Binnen de geboortezorg werken voornamelijk vrouwen en veel van hen raken tijdens hun loopbaan zwanger of krijgen kinderen. Net zoals andere vrouwen, kunnen zij persoonlijk getroffen worden door een miskraam of het verlies van een (levenloos) geboren kind. Daarna blijven zij tijdens hun werk geconfronteerd worden met hun eigen ervaring.

Deze scoping review richtte zich op de ervaringen van zorgverleners in de geboortezorg die weer aan het werk gaan na een persoonlijk verlies van een zwangerschap of een foetale of neonatale sterfte.

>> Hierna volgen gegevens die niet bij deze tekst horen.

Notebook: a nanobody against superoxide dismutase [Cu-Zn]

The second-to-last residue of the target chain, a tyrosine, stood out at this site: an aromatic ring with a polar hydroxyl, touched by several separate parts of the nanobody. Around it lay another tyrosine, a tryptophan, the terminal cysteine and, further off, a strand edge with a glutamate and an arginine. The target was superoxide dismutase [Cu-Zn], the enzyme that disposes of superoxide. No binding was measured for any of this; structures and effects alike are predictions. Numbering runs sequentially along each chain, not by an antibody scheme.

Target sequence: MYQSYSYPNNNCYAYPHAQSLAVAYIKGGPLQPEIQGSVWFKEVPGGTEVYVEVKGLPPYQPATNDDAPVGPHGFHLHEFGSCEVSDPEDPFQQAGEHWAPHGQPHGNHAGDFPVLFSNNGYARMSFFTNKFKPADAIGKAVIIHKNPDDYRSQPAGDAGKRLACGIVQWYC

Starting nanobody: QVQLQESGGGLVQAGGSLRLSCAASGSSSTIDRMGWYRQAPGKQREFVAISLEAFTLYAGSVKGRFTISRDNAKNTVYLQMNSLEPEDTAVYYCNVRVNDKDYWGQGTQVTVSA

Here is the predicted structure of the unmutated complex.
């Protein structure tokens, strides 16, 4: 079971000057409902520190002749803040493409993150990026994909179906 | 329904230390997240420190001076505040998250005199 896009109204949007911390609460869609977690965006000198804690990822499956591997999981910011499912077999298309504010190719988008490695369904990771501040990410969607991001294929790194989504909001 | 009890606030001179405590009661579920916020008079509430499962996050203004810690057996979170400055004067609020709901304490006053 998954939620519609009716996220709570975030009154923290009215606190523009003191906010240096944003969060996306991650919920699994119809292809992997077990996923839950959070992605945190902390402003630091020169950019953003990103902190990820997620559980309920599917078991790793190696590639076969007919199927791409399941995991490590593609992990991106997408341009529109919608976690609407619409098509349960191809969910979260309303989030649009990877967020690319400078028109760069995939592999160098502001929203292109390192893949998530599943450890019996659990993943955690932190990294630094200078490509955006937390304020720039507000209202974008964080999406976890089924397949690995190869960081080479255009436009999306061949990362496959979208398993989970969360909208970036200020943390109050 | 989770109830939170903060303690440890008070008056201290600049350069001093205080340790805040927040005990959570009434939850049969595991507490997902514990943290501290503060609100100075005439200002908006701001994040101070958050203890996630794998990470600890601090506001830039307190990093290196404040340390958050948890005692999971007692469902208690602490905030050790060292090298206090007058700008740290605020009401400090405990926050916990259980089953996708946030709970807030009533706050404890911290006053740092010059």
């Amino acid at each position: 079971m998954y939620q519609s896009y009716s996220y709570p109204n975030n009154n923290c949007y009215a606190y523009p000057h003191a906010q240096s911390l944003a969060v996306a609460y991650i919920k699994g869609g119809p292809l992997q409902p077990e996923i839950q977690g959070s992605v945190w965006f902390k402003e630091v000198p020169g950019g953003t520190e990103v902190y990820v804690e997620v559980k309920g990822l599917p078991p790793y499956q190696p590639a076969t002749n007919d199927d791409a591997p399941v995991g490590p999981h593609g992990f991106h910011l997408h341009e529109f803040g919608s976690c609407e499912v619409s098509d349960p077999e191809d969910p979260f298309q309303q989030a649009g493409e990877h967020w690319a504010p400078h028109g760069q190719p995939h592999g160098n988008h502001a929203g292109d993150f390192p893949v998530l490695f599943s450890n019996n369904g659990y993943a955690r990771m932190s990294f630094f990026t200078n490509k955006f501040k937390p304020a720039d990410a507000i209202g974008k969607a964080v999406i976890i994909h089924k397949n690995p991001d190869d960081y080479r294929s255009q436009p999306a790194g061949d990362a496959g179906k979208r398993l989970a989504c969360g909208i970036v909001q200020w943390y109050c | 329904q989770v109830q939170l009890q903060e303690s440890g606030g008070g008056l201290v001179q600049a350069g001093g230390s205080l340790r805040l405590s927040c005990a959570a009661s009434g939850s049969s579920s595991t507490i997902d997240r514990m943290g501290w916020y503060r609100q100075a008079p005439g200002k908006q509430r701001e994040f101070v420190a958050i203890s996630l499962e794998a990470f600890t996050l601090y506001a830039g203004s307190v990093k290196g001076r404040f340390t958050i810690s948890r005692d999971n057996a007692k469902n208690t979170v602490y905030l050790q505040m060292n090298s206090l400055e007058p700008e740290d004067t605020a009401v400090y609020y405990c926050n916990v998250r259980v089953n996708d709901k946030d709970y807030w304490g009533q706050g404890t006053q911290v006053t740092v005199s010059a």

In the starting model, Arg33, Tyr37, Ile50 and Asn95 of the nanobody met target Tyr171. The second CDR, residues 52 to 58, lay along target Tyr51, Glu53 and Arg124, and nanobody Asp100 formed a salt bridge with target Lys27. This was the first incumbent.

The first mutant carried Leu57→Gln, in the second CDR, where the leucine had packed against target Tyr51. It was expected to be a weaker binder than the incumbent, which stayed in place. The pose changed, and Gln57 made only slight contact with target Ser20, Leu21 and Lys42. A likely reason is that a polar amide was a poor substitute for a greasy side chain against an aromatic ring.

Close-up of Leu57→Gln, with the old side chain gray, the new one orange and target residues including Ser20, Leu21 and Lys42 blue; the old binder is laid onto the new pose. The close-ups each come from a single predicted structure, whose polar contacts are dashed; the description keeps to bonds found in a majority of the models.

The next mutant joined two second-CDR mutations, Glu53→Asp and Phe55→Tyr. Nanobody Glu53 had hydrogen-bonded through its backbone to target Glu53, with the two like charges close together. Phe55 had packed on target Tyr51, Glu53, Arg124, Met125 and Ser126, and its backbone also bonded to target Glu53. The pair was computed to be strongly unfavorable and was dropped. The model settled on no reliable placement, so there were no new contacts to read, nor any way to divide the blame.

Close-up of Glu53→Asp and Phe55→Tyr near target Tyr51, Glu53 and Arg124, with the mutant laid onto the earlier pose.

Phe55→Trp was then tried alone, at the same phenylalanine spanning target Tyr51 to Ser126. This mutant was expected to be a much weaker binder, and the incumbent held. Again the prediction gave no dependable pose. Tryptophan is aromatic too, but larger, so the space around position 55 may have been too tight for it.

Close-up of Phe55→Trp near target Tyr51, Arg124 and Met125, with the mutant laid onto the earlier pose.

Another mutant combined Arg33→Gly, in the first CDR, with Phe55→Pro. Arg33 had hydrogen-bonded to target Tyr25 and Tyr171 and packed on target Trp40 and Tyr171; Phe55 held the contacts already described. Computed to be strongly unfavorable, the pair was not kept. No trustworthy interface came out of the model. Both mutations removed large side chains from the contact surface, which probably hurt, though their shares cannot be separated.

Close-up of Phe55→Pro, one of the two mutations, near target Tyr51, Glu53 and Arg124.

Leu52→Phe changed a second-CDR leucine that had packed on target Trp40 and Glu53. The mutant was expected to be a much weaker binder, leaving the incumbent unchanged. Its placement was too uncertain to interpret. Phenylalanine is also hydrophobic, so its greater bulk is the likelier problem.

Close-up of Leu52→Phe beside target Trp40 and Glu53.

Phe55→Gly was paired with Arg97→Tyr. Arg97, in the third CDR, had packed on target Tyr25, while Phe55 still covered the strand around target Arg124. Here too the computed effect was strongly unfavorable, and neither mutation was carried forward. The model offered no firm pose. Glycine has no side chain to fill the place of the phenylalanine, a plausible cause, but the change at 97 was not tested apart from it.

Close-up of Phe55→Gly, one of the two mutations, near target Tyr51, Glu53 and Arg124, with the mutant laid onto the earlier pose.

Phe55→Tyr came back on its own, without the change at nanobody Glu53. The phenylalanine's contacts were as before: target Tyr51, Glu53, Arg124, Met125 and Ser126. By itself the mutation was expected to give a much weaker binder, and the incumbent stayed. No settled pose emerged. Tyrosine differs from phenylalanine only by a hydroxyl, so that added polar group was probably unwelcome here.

De onderzoekers vonden tien relevante ervaringsgerichte documenten, zowel wetenschappelijke studies als persoonlijke verhalen. De synthese beschrijft 29 ervaringen van 26 verloskundigen, een verpleegkundige en twee artsen uit Australië, Verenigd Koninkrijk, Verenigde Staten en Zweden.

Vier thema’s komen naar voren: gevoelig liggende vragen van moeders, incidenten in de praktijk, professionele kennis en collegiale ondersteuning. De vraagstelling “Heb jij kinderen?” wordt als ongemakkelijk en soms als pijnlijk ervaren. Verloskundigen geven een ontwijkend antwoord, veranderen het onderwerp van gesprek of vertellen een leugen. Soms is het gevoelsmatig lastig voor verloskundigen om zorg te verlenen aan bijvoorbeeld een vrouw die niet blij is met het geslacht van de baby of wanneer een zwangere vrouw drugs gebruikt of rookt.

Het hebben van professionele kennis leidt soms tot schuldgevoel, zeker wanneer verloskundigen vinden dat ze gebruik hadden moeten maken van hun eigen professionele kennis of expertise om verlies te voorkomen. Verloskundigen waarderen de sensitiviteit van collega’s die soms in kleine dingen waarneembaar is. Dat een collega laat merken dat ze zich de uitgerekende datum of de datum van de geboorte van de baby herinnert, of dat er rekening wordt gehouden wordt met dat het moeilijk is om een (verlos)kamer binnen te gaan waar zij zelf bevallen is.

De auteurs benadrukken met deze studie de aandacht te willen vestigen op een kwetsbare groep zorgverleners die op het werk regelmatig geconfronteerd wordt met hun eigen verlies en rouwproces. Volgens de auteurs kan dit vele jaren gevoelig blijven. De auteurs concluderen dat er meer onderzoek nodig is naar de behoeften van verloskundigen die terugkeren naar het werk na een persoonlijk perinataal verlies. De auteurs pleiten ervoor om ‘goed voor deze groep zorgverleners te zorgen’.